- _WORK REQUIRED_:
Look through the entries below for the line with "The site is" and the line with "R52->Y with the", then give again exactly those two lines and all lines between them, minus the pictures.

- _DATA EXTRACTS_:
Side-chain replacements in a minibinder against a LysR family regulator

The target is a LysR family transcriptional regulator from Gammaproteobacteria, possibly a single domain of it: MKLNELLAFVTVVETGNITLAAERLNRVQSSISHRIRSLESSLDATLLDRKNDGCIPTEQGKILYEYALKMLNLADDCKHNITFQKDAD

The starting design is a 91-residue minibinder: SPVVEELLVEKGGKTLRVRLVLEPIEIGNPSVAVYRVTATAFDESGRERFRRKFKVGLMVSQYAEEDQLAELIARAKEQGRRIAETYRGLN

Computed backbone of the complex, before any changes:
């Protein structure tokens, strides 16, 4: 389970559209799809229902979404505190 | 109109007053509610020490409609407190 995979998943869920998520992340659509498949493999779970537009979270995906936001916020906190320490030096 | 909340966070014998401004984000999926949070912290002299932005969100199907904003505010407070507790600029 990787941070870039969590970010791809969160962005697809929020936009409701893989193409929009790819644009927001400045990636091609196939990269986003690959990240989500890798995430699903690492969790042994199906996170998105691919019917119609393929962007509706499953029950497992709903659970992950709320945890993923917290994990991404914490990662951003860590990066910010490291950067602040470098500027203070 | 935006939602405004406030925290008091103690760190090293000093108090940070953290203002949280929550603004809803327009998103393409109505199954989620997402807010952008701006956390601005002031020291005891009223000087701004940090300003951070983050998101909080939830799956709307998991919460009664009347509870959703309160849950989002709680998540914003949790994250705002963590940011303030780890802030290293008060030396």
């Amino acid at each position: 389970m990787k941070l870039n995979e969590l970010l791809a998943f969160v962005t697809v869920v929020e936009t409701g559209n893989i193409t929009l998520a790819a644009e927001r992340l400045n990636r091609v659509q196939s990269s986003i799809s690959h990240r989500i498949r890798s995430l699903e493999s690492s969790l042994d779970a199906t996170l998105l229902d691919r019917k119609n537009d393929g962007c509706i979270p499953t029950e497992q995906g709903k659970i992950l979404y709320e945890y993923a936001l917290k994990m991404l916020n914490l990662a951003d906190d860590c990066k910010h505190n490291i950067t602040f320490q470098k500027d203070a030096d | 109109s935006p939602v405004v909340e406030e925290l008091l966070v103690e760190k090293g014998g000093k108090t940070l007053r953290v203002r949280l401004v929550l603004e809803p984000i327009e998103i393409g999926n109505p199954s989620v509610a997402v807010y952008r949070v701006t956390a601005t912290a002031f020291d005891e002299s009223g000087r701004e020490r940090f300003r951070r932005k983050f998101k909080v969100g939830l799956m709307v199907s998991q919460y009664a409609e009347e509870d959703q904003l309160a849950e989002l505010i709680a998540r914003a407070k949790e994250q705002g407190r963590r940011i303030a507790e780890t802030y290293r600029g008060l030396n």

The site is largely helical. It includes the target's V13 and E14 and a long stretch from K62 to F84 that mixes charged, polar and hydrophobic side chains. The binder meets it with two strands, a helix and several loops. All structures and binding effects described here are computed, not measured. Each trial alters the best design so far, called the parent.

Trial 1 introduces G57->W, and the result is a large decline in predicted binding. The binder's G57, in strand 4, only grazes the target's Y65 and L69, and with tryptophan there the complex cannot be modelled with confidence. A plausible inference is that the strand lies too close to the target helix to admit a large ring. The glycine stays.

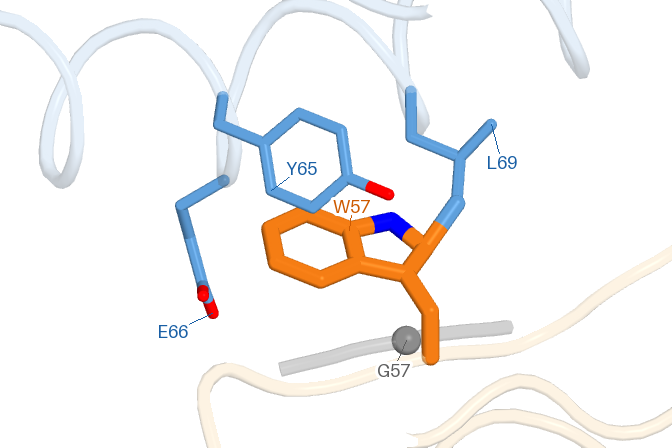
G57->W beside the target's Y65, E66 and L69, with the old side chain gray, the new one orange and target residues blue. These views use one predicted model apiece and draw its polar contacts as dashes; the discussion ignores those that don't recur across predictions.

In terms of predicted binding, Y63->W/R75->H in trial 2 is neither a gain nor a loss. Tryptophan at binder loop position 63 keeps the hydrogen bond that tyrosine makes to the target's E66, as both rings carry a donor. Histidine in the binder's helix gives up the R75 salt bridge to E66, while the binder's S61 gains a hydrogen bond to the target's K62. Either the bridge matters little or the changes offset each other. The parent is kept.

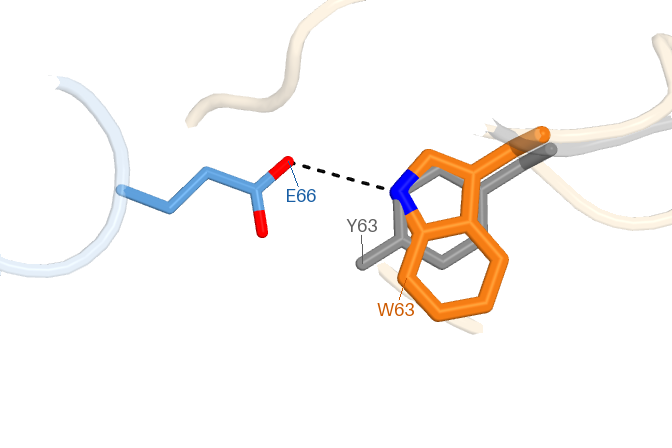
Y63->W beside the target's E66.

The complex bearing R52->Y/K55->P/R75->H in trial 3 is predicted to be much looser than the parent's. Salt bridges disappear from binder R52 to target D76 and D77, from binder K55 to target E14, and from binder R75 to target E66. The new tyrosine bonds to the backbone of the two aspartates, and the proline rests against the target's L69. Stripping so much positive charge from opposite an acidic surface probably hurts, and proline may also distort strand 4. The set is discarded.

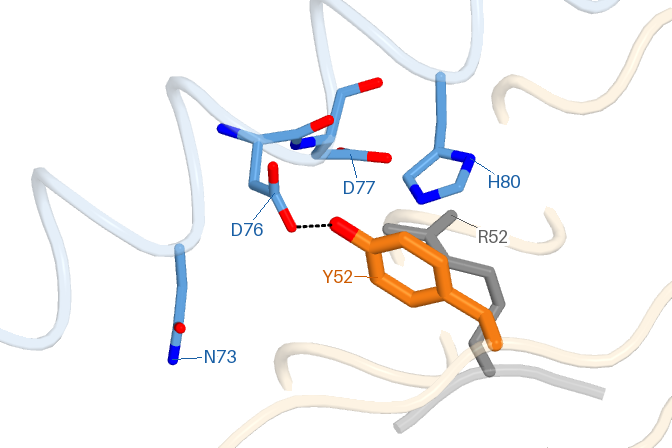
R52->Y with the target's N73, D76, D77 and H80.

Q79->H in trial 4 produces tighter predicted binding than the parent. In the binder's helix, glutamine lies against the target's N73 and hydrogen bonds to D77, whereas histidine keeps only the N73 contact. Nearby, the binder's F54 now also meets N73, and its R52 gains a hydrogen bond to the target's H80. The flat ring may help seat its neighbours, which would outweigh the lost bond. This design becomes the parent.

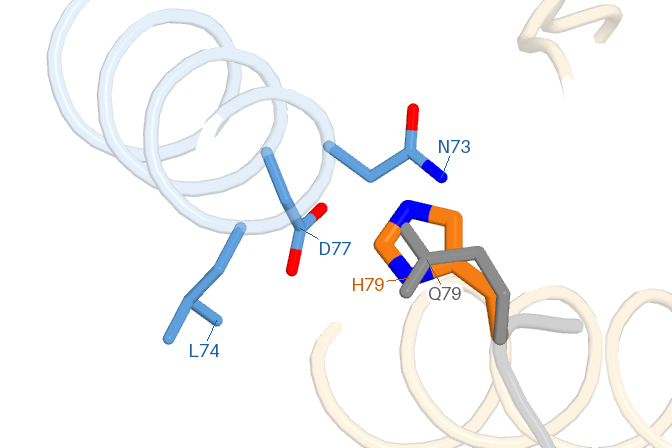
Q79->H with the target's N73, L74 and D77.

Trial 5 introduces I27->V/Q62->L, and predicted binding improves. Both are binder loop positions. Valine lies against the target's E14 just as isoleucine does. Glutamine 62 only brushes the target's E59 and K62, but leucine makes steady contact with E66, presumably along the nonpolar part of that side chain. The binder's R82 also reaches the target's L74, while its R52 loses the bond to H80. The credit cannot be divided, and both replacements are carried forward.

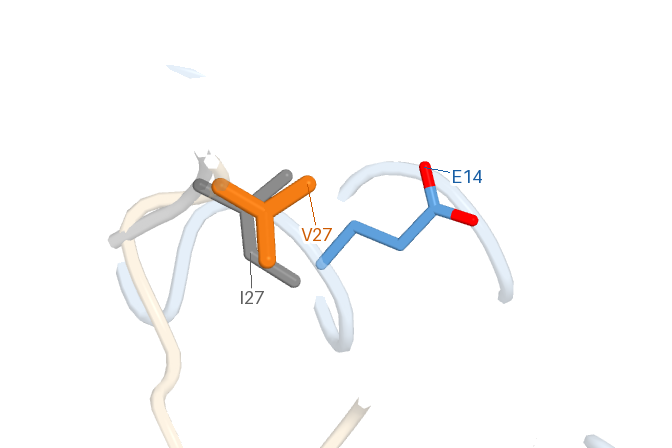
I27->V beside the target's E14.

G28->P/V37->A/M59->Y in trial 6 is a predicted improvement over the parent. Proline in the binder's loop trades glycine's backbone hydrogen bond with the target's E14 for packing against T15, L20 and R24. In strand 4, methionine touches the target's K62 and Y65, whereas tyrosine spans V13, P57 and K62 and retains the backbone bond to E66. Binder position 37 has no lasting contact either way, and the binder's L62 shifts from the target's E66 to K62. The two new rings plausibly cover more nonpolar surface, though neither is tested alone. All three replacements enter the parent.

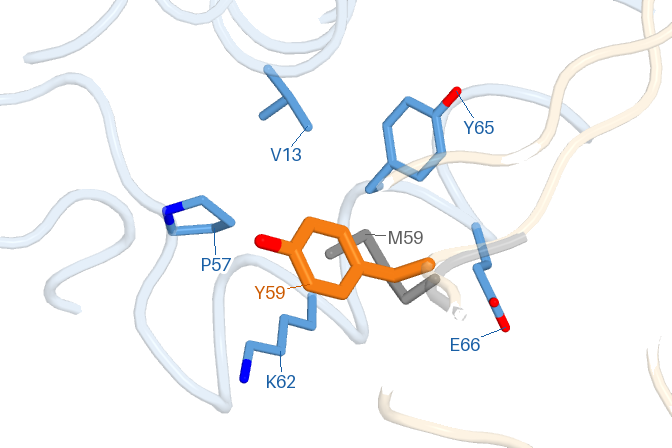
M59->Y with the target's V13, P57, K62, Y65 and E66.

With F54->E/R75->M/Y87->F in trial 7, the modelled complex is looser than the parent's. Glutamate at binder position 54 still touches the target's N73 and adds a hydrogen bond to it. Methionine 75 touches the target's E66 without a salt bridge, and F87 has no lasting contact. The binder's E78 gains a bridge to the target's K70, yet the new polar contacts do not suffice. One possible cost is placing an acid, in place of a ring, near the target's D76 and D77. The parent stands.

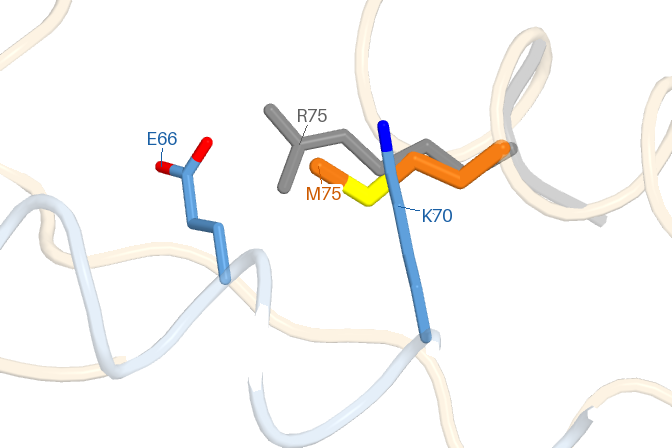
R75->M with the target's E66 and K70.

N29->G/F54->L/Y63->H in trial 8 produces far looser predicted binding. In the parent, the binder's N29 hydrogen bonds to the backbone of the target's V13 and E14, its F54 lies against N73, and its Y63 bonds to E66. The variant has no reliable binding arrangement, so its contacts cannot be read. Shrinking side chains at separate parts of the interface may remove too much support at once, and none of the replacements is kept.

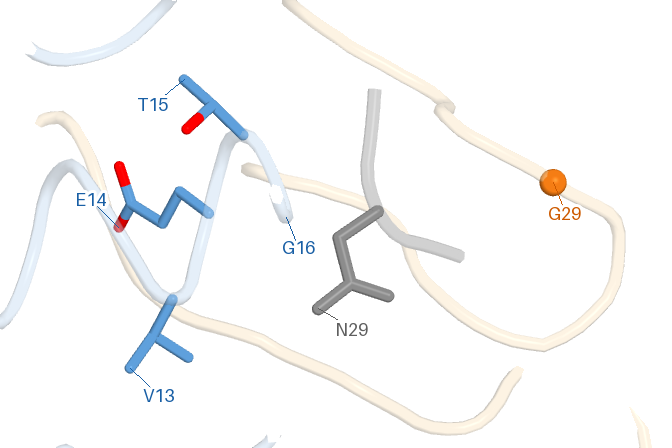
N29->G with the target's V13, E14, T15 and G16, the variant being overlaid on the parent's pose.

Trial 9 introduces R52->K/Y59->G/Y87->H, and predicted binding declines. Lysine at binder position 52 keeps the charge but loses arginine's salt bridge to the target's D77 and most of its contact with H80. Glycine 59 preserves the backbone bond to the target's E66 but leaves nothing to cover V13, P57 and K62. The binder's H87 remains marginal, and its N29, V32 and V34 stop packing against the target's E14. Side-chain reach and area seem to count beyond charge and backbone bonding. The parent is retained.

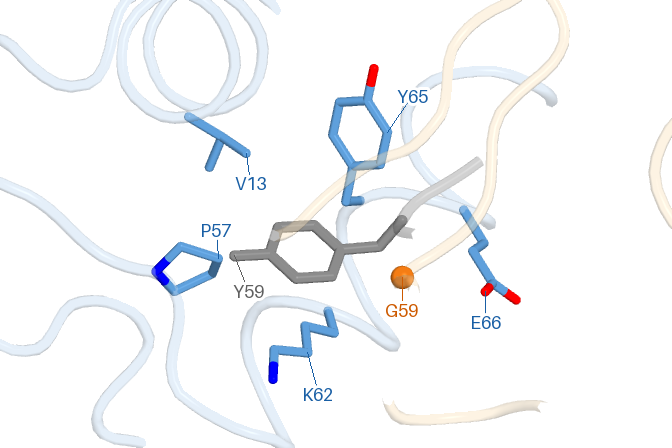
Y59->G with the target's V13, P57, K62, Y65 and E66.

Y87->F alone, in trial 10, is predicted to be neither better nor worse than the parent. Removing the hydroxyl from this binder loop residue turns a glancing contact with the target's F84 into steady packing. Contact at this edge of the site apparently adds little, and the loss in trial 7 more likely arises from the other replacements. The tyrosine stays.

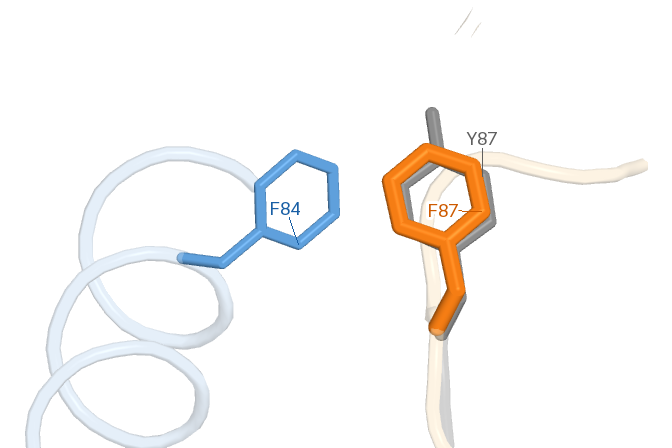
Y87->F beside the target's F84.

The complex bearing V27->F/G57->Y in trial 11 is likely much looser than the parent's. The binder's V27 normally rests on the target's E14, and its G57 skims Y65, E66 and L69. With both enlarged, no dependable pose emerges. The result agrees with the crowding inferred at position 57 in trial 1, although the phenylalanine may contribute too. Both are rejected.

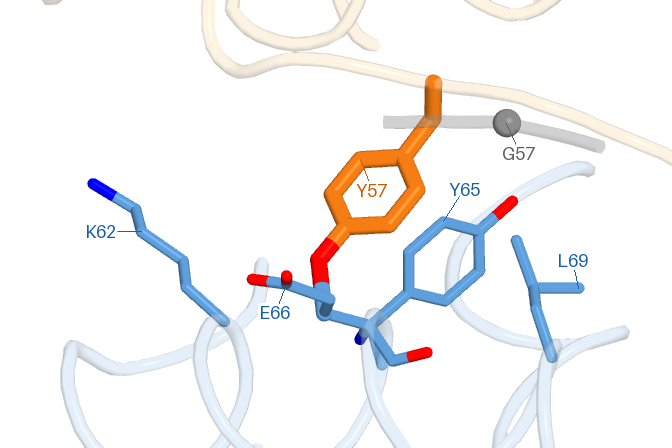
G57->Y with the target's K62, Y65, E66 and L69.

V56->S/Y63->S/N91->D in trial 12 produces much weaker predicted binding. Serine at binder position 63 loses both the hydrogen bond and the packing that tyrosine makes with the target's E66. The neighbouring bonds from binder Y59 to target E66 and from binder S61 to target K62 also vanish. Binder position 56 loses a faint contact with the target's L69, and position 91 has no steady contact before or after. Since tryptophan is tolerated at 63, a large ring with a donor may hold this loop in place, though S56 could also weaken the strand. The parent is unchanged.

- _SOLUTION BELOW_:
The site is largely helical. It includes the target's V13 and E14 and a long stretch from K62 to F84 that mixes charged, polar and hydrophobic side chains. The binder meets it with two strands, a helix and several loops. All structures and binding effects described here are computed, not measured. Each trial alters the best design so far, called the parent.

Trial 1 introduces G57->W, and the result is a large decline in predicted binding. The binder's G57, in strand 4, only grazes the target's Y65 and L69, and with tryptophan there the complex cannot be modelled with confidence. A plausible inference is that the strand lies too close to the target helix to admit a large ring. The glycine stays.

G57->W beside the target's Y65, E66 and L69, with the old side chain gray, the new one orange and target residues blue. These views use one predicted model apiece and draw its polar contacts as dashes; the discussion ignores those that don't recur across predictions.

In terms of predicted binding, Y63->W/R75->H in trial 2 is neither a gain nor a loss. Tryptophan at binder loop position 63 keeps the hydrogen bond that tyrosine makes to the target's E66, as both rings carry a donor. Histidine in the binder's helix gives up the R75 salt bridge to E66, while the binder's S61 gains a hydrogen bond to the target's K62. Either the bridge matters little or the changes offset each other. The parent is kept.

Y63->W beside the target's E66.

The complex bearing R52->Y/K55->P/R75->H in trial 3 is predicted to be much looser than the parent's. Salt bridges disappear from binder R52 to target D76 and D77, from binder K55 to target E14, and from binder R75 to target E66. The new tyrosine bonds to the backbone of the two aspartates, and the proline rests against the target's L69. Stripping so much positive charge from opposite an acidic surface probably hurts, and proline may also distort strand 4. The set is discarded.

R52->Y with the target's N73, D76, D77 and H80.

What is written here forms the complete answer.